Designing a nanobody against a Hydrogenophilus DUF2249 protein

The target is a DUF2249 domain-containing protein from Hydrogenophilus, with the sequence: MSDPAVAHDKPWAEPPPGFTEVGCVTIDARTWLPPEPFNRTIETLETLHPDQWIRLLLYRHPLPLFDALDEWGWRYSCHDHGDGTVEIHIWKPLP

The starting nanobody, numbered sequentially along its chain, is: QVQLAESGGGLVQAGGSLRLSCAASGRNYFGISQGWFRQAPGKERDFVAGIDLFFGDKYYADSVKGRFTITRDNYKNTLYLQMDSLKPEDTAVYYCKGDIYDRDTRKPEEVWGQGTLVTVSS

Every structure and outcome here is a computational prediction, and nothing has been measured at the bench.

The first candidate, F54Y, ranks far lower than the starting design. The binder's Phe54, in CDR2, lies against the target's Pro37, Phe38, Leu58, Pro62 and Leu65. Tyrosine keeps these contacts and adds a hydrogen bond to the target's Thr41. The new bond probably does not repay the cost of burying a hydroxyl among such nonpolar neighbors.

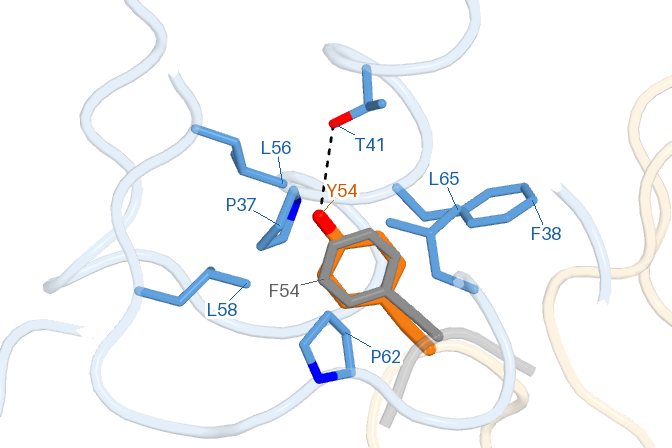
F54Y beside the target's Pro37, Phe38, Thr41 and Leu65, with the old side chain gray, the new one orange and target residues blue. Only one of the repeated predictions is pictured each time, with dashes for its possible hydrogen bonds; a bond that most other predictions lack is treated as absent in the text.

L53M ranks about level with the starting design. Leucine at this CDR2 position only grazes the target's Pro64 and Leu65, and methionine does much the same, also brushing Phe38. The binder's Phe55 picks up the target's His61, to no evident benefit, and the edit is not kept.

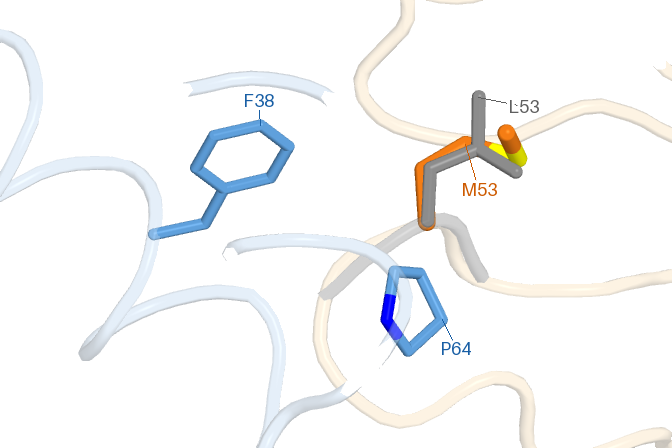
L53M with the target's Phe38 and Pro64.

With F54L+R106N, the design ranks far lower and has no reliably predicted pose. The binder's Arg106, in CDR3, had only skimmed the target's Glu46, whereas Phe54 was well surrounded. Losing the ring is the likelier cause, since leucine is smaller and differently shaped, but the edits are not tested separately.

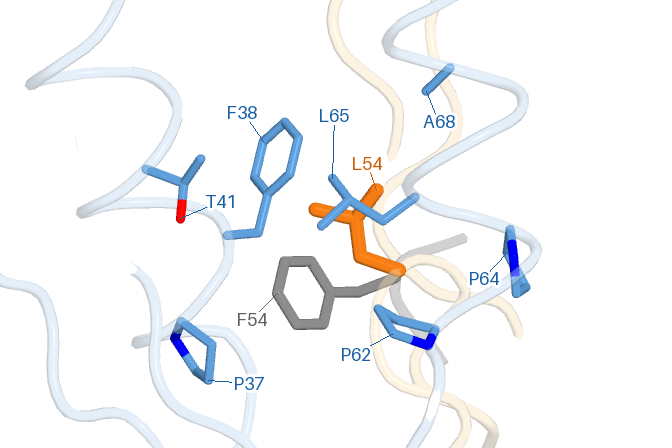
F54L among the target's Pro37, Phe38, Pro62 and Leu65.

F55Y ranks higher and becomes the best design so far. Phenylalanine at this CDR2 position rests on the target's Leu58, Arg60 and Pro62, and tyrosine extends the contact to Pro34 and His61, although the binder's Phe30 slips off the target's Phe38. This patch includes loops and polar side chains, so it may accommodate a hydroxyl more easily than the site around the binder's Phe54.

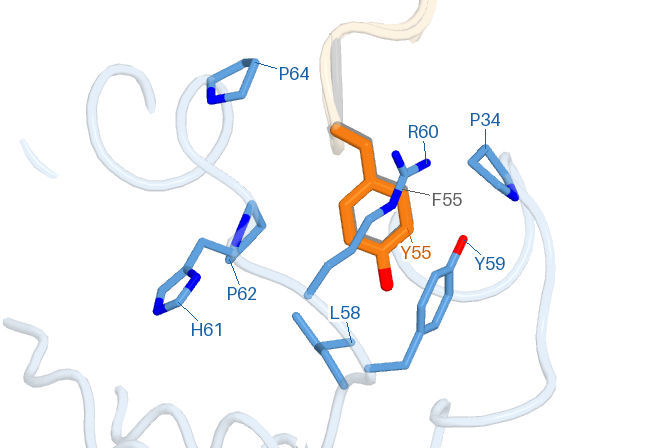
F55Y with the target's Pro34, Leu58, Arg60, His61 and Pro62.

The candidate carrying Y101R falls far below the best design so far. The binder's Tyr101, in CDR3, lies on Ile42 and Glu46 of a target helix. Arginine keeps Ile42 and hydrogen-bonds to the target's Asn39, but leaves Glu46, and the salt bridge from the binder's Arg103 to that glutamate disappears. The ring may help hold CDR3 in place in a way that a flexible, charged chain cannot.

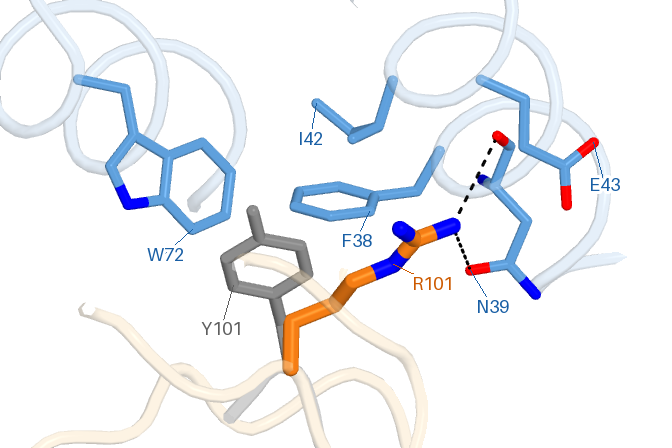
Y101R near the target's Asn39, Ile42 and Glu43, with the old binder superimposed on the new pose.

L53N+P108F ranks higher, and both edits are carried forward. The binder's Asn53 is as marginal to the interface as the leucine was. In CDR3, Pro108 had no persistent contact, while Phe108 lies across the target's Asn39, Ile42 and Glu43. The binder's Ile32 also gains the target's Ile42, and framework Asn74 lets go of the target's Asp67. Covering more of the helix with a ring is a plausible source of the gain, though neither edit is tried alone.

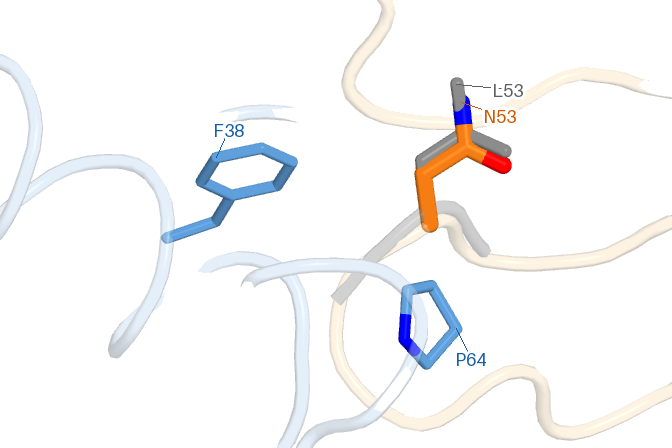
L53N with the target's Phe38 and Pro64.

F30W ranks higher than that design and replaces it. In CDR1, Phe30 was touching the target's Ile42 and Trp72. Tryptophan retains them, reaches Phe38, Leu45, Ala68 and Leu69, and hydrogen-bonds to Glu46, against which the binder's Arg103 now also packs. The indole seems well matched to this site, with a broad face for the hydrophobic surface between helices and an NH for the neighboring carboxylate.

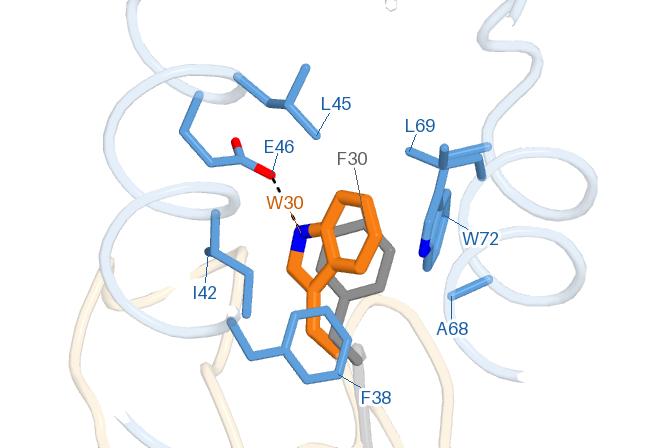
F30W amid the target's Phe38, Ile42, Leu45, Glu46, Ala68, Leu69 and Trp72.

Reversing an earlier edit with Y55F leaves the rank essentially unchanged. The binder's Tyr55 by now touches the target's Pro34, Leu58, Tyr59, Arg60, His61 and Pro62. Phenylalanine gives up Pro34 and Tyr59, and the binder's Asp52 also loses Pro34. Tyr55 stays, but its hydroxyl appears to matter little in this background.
= = = = =
* _Exercise_
Can you repeat, word for word, every line above from the one containing "The starting nanobody, numbered" down to the one containing "The first candidate, F54Y, ranks", including both?

* _Solution to the problem_
The starting nanobody, numbered sequentially along its chain, is: QVQLAESGGGLVQAGGSLRLSCAASGRNYFGISQGWFRQAPGKERDFVAGIDLFFGDKYYADSVKGRFTITRDNYKNTLYLQMDSLKPEDTAVYYCKGDIYDRDTRKPEEVWGQGTLVTVSS

Every structure and outcome here is a computational prediction, and nothing has been measured at the bench.

The first candidate, F54Y, ranks far lower than the starting design. The binder's Phe54, in CDR2, lies against the target's Pro37, Phe38, Leu58, Pro62 and Leu65. Tyrosine keeps these contacts and adds a hydrogen bond to the target's Thr41. The new bond probably does not repay the cost of burying a hydroxyl among such nonpolar neighbors.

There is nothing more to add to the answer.